*What is required*
Answer with the exact lines of the following material from the one containing "The binder meets" through the one containing "Alanine 19 to", both end lines included.

[Start of section]

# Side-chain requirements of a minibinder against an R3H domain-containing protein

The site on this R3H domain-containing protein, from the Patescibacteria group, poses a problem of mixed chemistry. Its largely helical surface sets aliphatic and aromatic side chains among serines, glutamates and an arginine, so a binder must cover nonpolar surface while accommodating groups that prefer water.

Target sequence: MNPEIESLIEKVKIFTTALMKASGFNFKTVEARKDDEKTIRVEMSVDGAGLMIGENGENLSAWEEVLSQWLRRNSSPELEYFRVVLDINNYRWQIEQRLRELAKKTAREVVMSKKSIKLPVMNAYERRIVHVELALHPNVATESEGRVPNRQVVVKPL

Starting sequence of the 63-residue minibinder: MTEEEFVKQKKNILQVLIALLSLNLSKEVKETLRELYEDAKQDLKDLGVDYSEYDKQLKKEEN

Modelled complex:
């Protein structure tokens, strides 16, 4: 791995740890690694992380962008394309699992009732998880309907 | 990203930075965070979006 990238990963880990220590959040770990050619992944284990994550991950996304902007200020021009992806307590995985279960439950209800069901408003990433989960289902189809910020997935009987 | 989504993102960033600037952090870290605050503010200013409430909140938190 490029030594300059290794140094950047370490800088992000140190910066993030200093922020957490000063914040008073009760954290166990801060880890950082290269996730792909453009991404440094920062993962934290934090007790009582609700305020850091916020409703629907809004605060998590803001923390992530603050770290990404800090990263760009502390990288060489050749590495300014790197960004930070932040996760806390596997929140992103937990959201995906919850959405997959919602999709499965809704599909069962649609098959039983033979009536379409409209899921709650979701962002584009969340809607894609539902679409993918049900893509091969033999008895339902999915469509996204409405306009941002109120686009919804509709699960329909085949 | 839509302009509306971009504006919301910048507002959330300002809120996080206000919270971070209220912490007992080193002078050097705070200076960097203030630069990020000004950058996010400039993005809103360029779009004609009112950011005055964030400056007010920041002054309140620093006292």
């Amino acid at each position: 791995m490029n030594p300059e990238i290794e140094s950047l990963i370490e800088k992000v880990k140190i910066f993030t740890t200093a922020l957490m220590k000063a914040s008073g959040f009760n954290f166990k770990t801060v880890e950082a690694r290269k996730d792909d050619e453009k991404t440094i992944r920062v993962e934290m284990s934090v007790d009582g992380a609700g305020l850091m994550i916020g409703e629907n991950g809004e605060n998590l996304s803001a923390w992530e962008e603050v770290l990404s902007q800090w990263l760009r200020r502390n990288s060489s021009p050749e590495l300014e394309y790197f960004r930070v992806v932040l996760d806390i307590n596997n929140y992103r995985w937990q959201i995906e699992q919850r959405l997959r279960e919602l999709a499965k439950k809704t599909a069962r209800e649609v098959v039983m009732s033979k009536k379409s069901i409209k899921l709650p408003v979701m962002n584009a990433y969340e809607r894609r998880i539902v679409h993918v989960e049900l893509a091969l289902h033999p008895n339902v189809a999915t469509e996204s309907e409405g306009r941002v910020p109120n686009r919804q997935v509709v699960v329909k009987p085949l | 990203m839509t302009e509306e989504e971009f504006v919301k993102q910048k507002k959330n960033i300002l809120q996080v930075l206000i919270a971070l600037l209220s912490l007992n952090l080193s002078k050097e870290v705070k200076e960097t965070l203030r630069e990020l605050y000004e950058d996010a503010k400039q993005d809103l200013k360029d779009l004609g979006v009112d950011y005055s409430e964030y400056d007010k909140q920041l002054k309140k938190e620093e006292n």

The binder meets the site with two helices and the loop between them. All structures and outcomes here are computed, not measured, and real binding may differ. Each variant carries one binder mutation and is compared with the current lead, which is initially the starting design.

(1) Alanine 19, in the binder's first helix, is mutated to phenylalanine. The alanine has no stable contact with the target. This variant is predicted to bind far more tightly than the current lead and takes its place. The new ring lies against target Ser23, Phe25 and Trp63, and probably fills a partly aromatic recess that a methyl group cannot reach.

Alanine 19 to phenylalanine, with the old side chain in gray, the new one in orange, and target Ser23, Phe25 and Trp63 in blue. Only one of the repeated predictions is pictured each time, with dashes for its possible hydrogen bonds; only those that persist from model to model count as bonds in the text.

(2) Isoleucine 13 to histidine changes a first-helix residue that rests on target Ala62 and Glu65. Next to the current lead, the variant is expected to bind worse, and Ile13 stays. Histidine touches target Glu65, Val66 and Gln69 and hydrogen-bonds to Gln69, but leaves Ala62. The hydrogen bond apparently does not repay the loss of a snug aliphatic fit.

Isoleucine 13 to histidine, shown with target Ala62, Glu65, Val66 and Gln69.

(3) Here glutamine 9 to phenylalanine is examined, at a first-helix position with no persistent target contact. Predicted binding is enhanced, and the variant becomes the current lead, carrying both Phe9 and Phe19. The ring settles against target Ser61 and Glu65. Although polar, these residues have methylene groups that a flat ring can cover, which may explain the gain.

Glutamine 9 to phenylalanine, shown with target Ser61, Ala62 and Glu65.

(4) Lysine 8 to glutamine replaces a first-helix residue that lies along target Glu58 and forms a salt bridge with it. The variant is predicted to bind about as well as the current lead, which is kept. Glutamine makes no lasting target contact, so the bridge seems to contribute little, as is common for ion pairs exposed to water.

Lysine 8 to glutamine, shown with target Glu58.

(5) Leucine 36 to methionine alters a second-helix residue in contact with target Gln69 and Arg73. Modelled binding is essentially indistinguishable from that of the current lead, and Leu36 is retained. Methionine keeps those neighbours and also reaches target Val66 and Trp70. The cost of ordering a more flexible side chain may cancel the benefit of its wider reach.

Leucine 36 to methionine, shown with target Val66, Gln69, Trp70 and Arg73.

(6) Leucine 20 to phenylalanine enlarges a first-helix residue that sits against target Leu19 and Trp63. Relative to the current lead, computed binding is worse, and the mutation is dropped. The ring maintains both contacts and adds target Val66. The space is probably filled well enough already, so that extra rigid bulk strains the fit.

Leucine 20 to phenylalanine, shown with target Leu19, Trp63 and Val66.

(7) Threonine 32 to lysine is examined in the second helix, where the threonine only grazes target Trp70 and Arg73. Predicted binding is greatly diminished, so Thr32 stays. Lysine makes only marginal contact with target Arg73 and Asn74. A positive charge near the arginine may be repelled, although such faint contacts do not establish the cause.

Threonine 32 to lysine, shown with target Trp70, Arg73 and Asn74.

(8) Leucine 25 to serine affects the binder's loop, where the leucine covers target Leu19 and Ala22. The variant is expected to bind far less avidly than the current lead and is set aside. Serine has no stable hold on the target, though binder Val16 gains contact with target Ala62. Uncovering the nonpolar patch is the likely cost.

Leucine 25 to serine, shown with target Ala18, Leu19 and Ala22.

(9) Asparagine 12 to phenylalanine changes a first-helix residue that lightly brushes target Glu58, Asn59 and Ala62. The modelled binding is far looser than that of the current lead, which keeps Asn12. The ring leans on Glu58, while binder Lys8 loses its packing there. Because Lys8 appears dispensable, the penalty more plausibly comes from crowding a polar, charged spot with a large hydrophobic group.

[End of section]

*Response box*
The binder meets the site with two helices and the loop between them. All structures and outcomes here are computed, not measured, and real binding may differ. Each variant carries one binder mutation and is compared with the current lead, which is initially the starting design.

(1) Alanine 19, in the binder's first helix, is mutated to phenylalanine. The alanine has no stable contact with the target. This variant is predicted to bind far more tightly than the current lead and takes its place. The new ring lies against target Ser23, Phe25 and Trp63, and probably fills a partly aromatic recess that a methyl group cannot reach.

Alanine 19 to phenylalanine, with the old side chain in gray, the new one in orange, and target Ser23, Phe25 and Trp63 in blue. Only one of the repeated predictions is pictured each time, with dashes for its possible hydrogen bonds; only those that persist from model to model count as bonds in the text.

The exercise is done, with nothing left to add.